PROBLEM DETAILS: Restate each entry word for word, leaving nothing out.

Records from a dataset
• • •
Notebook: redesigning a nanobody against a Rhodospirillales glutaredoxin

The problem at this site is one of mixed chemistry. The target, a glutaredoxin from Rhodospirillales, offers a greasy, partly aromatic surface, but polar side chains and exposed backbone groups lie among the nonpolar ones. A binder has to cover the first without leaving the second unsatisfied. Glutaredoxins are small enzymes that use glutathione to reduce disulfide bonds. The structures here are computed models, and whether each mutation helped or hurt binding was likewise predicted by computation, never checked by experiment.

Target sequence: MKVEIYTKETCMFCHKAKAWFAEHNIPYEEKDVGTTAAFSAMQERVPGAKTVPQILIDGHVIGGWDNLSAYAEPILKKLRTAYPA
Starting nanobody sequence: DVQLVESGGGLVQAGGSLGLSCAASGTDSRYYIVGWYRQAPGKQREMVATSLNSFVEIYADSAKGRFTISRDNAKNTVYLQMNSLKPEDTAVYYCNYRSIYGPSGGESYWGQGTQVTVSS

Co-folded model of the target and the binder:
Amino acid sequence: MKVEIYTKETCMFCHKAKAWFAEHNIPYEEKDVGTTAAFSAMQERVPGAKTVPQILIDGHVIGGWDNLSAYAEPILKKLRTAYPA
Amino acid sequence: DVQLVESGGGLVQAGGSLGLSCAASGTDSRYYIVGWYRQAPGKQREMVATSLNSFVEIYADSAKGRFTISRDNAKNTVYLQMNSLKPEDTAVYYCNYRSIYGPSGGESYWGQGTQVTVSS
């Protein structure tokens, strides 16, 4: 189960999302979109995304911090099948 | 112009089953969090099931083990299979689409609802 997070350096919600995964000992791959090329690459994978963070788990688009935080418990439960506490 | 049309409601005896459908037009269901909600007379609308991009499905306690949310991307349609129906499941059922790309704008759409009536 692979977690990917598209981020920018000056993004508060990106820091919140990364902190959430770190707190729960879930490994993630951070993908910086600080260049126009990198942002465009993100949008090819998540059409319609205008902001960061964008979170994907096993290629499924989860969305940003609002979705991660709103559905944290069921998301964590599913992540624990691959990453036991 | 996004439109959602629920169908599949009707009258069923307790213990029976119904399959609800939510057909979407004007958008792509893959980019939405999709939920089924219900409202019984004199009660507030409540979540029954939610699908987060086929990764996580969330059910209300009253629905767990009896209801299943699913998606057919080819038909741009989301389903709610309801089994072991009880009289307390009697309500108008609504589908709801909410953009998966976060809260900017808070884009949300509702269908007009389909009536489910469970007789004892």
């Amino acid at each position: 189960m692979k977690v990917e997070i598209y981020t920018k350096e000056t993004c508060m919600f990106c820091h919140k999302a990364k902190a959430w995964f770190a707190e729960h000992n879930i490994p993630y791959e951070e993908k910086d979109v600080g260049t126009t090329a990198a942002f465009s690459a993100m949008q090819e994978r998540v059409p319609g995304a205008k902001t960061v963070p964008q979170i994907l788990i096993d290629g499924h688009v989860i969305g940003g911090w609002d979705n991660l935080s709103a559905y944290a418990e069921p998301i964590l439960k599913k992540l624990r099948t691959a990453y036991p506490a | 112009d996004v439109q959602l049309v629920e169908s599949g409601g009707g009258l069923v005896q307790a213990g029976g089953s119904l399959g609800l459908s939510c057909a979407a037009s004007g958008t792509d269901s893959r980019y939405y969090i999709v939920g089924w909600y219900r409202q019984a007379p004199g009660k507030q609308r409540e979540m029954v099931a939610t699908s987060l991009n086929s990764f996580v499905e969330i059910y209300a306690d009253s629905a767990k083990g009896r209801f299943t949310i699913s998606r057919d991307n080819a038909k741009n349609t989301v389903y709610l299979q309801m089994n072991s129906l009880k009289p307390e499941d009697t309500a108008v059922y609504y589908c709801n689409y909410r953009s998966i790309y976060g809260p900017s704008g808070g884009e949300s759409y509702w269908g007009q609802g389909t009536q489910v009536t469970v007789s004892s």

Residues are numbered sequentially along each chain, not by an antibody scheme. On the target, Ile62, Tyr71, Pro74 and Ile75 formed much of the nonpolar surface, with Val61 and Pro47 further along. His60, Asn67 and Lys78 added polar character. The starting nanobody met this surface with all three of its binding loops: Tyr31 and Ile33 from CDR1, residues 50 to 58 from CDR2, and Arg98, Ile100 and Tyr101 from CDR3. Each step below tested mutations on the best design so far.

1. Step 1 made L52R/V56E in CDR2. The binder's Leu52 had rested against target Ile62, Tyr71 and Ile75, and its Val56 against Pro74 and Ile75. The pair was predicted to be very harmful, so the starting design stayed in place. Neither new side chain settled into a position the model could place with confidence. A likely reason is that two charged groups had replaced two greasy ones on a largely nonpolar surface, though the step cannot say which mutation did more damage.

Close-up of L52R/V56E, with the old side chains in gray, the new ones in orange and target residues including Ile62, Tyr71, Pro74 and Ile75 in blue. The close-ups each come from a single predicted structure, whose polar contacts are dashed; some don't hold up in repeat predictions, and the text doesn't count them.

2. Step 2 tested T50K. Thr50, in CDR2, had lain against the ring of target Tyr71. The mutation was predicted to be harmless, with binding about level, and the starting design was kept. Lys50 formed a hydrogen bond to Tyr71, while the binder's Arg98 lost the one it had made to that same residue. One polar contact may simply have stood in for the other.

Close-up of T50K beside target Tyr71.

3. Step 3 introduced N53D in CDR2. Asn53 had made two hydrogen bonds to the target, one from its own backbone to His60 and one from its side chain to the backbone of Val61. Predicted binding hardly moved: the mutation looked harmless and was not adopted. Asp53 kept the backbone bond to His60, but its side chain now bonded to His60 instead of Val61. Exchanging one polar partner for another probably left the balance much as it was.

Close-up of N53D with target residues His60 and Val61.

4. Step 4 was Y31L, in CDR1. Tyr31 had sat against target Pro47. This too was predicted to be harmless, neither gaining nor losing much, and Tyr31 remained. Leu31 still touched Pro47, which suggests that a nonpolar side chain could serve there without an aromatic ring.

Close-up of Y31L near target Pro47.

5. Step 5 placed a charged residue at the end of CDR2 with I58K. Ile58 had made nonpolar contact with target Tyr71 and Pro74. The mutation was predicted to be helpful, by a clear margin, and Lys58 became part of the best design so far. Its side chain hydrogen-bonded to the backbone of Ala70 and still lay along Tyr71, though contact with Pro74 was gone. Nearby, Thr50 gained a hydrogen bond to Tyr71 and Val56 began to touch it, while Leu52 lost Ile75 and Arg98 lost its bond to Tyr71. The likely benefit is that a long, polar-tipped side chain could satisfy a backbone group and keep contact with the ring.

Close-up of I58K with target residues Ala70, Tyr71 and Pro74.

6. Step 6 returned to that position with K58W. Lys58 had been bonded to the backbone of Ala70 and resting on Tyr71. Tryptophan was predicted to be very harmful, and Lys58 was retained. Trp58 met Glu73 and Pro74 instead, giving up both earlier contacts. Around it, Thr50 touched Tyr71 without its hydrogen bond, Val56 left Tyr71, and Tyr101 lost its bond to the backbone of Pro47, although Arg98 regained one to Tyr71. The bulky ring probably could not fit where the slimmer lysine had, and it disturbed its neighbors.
• • •
SOLUTION TO THIS PROBLEM:
Notebook: redesigning a nanobody against a Rhodospirillales glutaredoxin

The problem at this site is one of mixed chemistry. The target, a glutaredoxin from Rhodospirillales, offers a greasy, partly aromatic surface, but polar side chains and exposed backbone groups lie among the nonpolar ones. A binder has to cover the first without leaving the second unsatisfied. Glutaredoxins are small enzymes that use glutathione to reduce disulfide bonds. The structures here are computed models, and whether each mutation helped or hurt binding was likewise predicted by computation, never checked by experiment.

Target sequence: MKVEIYTKETCMFCHKAKAWFAEHNIPYEEKDVGTTAAFSAMQERVPGAKTVPQILIDGHVIGGWDNLSAYAEPILKKLRTAYPA
Starting nanobody sequence: DVQLVESGGGLVQAGGSLGLSCAASGTDSRYYIVGWYRQAPGKQREMVATSLNSFVEIYADSAKGRFTISRDNAKNTVYLQMNSLKPEDTAVYYCNYRSIYGPSGGESYWGQGTQVTVSS

Co-folded model of the target and the binder:
Amino acid sequence: MKVEIYTKETCMFCHKAKAWFAEHNIPYEEKDVGTTAAFSAMQERVPGAKTVPQILIDGHVIGGWDNLSAYAEPILKKLRTAYPA
Amino acid sequence: DVQLVESGGGLVQAGGSLGLSCAASGTDSRYYIVGWYRQAPGKQREMVATSLNSFVEIYADSAKGRFTISRDNAKNTVYLQMNSLKPEDTAVYYCNYRSIYGPSGGESYWGQGTQVTVSS
């Protein structure tokens, strides 16, 4: 189960999302979109995304911090099948 | 112009089953969090099931083990299979689409609802 997070350096919600995964000992791959090329690459994978963070788990688009935080418990439960506490 | 049309409601005896459908037009269901909600007379609308991009499905306690949310991307349609129906499941059922790309704008759409009536 692979977690990917598209981020920018000056993004508060990106820091919140990364902190959430770190707190729960879930490994993630951070993908910086600080260049126009990198942002465009993100949008090819998540059409319609205008902001960061964008979170994907096993290629499924989860969305940003609002979705991660709103559905944290069921998301964590599913992540624990691959990453036991 | 996004439109959602629920169908599949009707009258069923307790213990029976119904399959609800939510057909979407004007958008792509893959980019939405999709939920089924219900409202019984004199009660507030409540979540029954939610699908987060086929990764996580969330059910209300009253629905767990009896209801299943699913998606057919080819038909741009989301389903709610309801089994072991009880009289307390009697309500108008609504589908709801909410953009998966976060809260900017808070884009949300509702269908007009389909009536489910469970007789004892």
């Amino acid at each position: 189960m692979k977690v990917e997070i598209y981020t920018k350096e000056t993004c508060m919600f990106c820091h919140k999302a990364k902190a959430w995964f770190a707190e729960h000992n879930i490994p993630y791959e951070e993908k910086d979109v600080g260049t126009t090329a990198a942002f465009s690459a993100m949008q090819e994978r998540v059409p319609g995304a205008k902001t960061v963070p964008q979170i994907l788990i096993d290629g499924h688009v989860i969305g940003g911090w609002d979705n991660l935080s709103a559905y944290a418990e069921p998301i964590l439960k599913k992540l624990r099948t691959a990453y036991p506490a | 112009d996004v439109q959602l049309v629920e169908s599949g409601g009707g009258l069923v005896q307790a213990g029976g089953s119904l399959g609800l459908s939510c057909a979407a037009s004007g958008t792509d269901s893959r980019y939405y969090i999709v939920g089924w909600y219900r409202q019984a007379p004199g009660k507030q609308r409540e979540m029954v099931a939610t699908s987060l991009n086929s990764f996580v499905e969330i059910y209300a306690d009253s629905a767990k083990g009896r209801f299943t949310i699913s998606r057919d991307n080819a038909k741009n349609t989301v389903y709610l299979q309801m089994n072991s129906l009880k009289p307390e499941d009697t309500a108008v059922y609504y589908c709801n689409y909410r953009s998966i790309y976060g809260p900017s704008g808070g884009e949300s759409y509702w269908g007009q609802g389909t009536q489910v009536t469970v007789s004892s």

Residues are numbered sequentially along each chain, not by an antibody scheme. On the target, Ile62, Tyr71, Pro74 and Ile75 formed much of the nonpolar surface, with Val61 and Pro47 further along. His60, Asn67 and Lys78 added polar character. The starting nanobody met this surface with all three of its binding loops: Tyr31 and Ile33 from CDR1, residues 50 to 58 from CDR2, and Arg98, Ile100 and Tyr101 from CDR3. Each step below tested mutations on the best design so far.

1. Step 1 made L52R/V56E in CDR2. The binder's Leu52 had rested against target Ile62, Tyr71 and Ile75, and its Val56 against Pro74 and Ile75. The pair was predicted to be very harmful, so the starting design stayed in place. Neither new side chain settled into a position the model could place with confidence. A likely reason is that two charged groups had replaced two greasy ones on a largely nonpolar surface, though the step cannot say which mutation did more damage.

Close-up of L52R/V56E, with the old side chains in gray, the new ones in orange and target residues including Ile62, Tyr71, Pro74 and Ile75 in blue. The close-ups each come from a single predicted structure, whose polar contacts are dashed; some don't hold up in repeat predictions, and the text doesn't count them.

2. Step 2 tested T50K. Thr50, in CDR2, had lain against the ring of target Tyr71. The mutation was predicted to be harmless, with binding about level, and the starting design was kept. Lys50 formed a hydrogen bond to Tyr71, while the binder's Arg98 lost the one it had made to that same residue. One polar contact may simply have stood in for the other.

Close-up of T50K beside target Tyr71.

3. Step 3 introduced N53D in CDR2. Asn53 had made two hydrogen bonds to the target, one from its own backbone to His60 and one from its side chain to the backbone of Val61. Predicted binding hardly moved: the mutation looked harmless and was not adopted. Asp53 kept the backbone bond to His60, but its side chain now bonded to His60 instead of Val61. Exchanging one polar partner for another probably left the balance much as it was.

Close-up of N53D with target residues His60 and Val61.

4. Step 4 was Y31L, in CDR1. Tyr31 had sat against target Pro47. This too was predicted to be harmless, neither gaining nor losing much, and Tyr31 remained. Leu31 still touched Pro47, which suggests that a nonpolar side chain could serve there without an aromatic ring.

Close-up of Y31L near target Pro47.

5. Step 5 placed a charged residue at the end of CDR2 with I58K. Ile58 had made nonpolar contact with target Tyr71 and Pro74. The mutation was predicted to be helpful, by a clear margin, and Lys58 became part of the best design so far. Its side chain hydrogen-bonded to the backbone of Ala70 and still lay along Tyr71, though contact with Pro74 was gone. Nearby, Thr50 gained a hydrogen bond to Tyr71 and Val56 began to touch it, while Leu52 lost Ile75 and Arg98 lost its bond to Tyr71. The likely benefit is that a long, polar-tipped side chain could satisfy a backbone group and keep contact with the ring.

Close-up of I58K with target residues Ala70, Tyr71 and Pro74.

6. Step 6 returned to that position with K58W. Lys58 had been bonded to the backbone of Ala70 and resting on Tyr71. Tryptophan was predicted to be very harmful, and Lys58 was retained. Trp58 met Glu73 and Pro74 instead, giving up both earlier contacts. Around it, Thr50 touched Tyr71 without its hydrogen bond, Val56 left Tyr71, and Tyr101 lost its bond to the backbone of Pro47, although Arg98 regained one to Tyr71. The bulky ring probably could not fit where the slimmer lysine had, and it disturbed its neighbors.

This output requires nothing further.